Material to process:
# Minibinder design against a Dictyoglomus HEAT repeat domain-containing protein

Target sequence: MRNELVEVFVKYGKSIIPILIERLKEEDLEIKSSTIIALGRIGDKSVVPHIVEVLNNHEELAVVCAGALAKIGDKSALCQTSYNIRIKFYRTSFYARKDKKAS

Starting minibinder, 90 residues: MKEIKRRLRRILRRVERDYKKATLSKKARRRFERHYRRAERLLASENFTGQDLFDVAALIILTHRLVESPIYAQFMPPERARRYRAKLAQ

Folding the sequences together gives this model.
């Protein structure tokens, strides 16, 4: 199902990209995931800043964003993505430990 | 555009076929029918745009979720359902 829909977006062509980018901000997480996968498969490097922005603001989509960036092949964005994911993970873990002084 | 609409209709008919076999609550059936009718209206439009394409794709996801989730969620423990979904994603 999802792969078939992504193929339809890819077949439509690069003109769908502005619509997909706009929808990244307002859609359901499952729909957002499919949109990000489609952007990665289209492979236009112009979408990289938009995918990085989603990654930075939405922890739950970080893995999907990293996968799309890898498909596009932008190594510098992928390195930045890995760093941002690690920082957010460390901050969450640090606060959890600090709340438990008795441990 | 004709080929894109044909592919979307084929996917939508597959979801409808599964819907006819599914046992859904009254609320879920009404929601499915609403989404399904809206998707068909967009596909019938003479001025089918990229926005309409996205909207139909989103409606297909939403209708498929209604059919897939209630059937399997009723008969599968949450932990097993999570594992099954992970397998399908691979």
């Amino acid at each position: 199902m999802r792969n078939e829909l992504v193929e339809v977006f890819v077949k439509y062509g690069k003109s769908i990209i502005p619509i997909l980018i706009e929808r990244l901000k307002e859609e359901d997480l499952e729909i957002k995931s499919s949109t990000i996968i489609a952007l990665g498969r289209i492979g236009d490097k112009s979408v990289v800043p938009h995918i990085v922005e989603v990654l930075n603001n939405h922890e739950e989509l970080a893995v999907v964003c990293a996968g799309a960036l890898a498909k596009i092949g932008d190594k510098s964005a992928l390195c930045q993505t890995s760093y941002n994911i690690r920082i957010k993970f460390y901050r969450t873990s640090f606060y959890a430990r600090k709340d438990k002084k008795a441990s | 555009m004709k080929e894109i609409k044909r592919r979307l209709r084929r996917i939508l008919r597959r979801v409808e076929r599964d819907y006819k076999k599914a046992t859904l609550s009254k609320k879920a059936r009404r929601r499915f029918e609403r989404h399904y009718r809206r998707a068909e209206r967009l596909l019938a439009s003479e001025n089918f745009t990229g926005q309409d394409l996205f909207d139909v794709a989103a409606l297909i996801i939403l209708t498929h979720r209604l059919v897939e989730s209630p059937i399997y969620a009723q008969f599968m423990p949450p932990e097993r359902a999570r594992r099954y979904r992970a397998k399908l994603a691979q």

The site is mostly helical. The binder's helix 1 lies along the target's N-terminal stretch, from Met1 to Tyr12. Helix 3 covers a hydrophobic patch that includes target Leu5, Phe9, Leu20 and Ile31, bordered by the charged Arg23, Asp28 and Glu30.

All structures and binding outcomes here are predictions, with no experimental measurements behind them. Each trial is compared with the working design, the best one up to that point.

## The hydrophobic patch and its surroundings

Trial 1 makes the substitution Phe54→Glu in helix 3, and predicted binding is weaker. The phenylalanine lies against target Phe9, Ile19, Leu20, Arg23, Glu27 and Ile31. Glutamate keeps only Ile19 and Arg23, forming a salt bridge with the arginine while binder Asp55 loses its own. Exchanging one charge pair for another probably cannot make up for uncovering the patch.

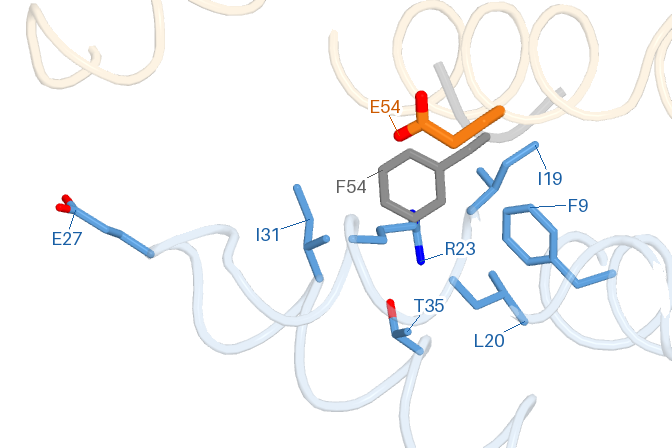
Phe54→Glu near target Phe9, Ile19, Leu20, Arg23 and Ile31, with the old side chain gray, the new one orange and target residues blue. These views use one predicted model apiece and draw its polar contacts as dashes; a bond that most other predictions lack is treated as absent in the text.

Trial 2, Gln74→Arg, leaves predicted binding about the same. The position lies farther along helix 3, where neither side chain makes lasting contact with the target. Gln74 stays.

Assignment: Leaving aside the images, write out every entry above exactly.

The completed task:
# Minibinder design against a Dictyoglomus HEAT repeat domain-containing protein

Target sequence: MRNELVEVFVKYGKSIIPILIERLKEEDLEIKSSTIIALGRIGDKSVVPHIVEVLNNHEELAVVCAGALAKIGDKSALCQTSYNIRIKFYRTSFYARKDKKAS

Starting minibinder, 90 residues: MKEIKRRLRRILRRVERDYKKATLSKKARRRFERHYRRAERLLASENFTGQDLFDVAALIILTHRLVESPIYAQFMPPERARRYRAKLAQ

Folding the sequences together gives this model.
């Protein structure tokens, strides 16, 4: 199902990209995931800043964003993505430990 | 555009076929029918745009979720359902 829909977006062509980018901000997480996968498969490097922005603001989509960036092949964005994911993970873990002084 | 609409209709008919076999609550059936009718209206439009394409794709996801989730969620423990979904994603 999802792969078939992504193929339809890819077949439509690069003109769908502005619509997909706009929808990244307002859609359901499952729909957002499919949109990000489609952007990665289209492979236009112009979408990289938009995918990085989603990654930075939405922890739950970080893995999907990293996968799309890898498909596009932008190594510098992928390195930045890995760093941002690690920082957010460390901050969450640090606060959890600090709340438990008795441990 | 004709080929894109044909592919979307084929996917939508597959979801409808599964819907006819599914046992859904009254609320879920009404929601499915609403989404399904809206998707068909967009596909019938003479001025089918990229926005309409996205909207139909989103409606297909939403209708498929209604059919897939209630059937399997009723008969599968949450932990097993999570594992099954992970397998399908691979």
């Amino acid at each position: 199902m999802r792969n078939e829909l992504v193929e339809v977006f890819v077949k439509y062509g690069k003109s769908i990209i502005p619509i997909l980018i706009e929808r990244l901000k307002e859609e359901d997480l499952e729909i957002k995931s499919s949109t990000i996968i489609a952007l990665g498969r289209i492979g236009d490097k112009s979408v990289v800043p938009h995918i990085v922005e989603v990654l930075n603001n939405h922890e739950e989509l970080a893995v999907v964003c990293a996968g799309a960036l890898a498909k596009i092949g932008d190594k510098s964005a992928l390195c930045q993505t890995s760093y941002n994911i690690r920082i957010k993970f460390y901050r969450t873990s640090f606060y959890a430990r600090k709340d438990k002084k008795a441990s | 555009m004709k080929e894109i609409k044909r592919r979307l209709r084929r996917i939508l008919r597959r979801v409808e076929r599964d819907y006819k076999k599914a046992t859904l609550s009254k609320k879920a059936r009404r929601r499915f029918e609403r989404h399904y009718r809206r998707a068909e209206r967009l596909l019938a439009s003479e001025n089918f745009t990229g926005q309409d394409l996205f909207d139909v794709a989103a409606l297909i996801i939403l209708t498929h979720r209604l059919v897939e989730s209630p059937i399997y969620a009723q008969f599968m423990p949450p932990e097993r359902a999570r594992r099954y979904r992970a397998k399908l994603a691979q």

The site is mostly helical. The binder's helix 1 lies along the target's N-terminal stretch, from Met1 to Tyr12. Helix 3 covers a hydrophobic patch that includes target Leu5, Phe9, Leu20 and Ile31, bordered by the charged Arg23, Asp28 and Glu30.

All structures and binding outcomes here are predictions, with no experimental measurements behind them. Each trial is compared with the working design, the best one up to that point.

## The hydrophobic patch and its surroundings

Trial 1 makes the substitution Phe54→Glu in helix 3, and predicted binding is weaker. The phenylalanine lies against target Phe9, Ile19, Leu20, Arg23, Glu27 and Ile31. Glutamate keeps only Ile19 and Arg23, forming a salt bridge with the arginine while binder Asp55 loses its own. Exchanging one charge pair for another probably cannot make up for uncovering the patch.

Phe54→Glu near target Phe9, Ile19, Leu20, Arg23 and Ile31, with the old side chain gray, the new one orange and target residues blue. These views use one predicted model apiece and draw its polar contacts as dashes; a bond that most other predictions lack is treated as absent in the text.

Trial 2, Gln74→Arg, leaves predicted binding about the same. The position lies farther along helix 3, where neither side chain makes lasting contact with the target. Gln74 stays.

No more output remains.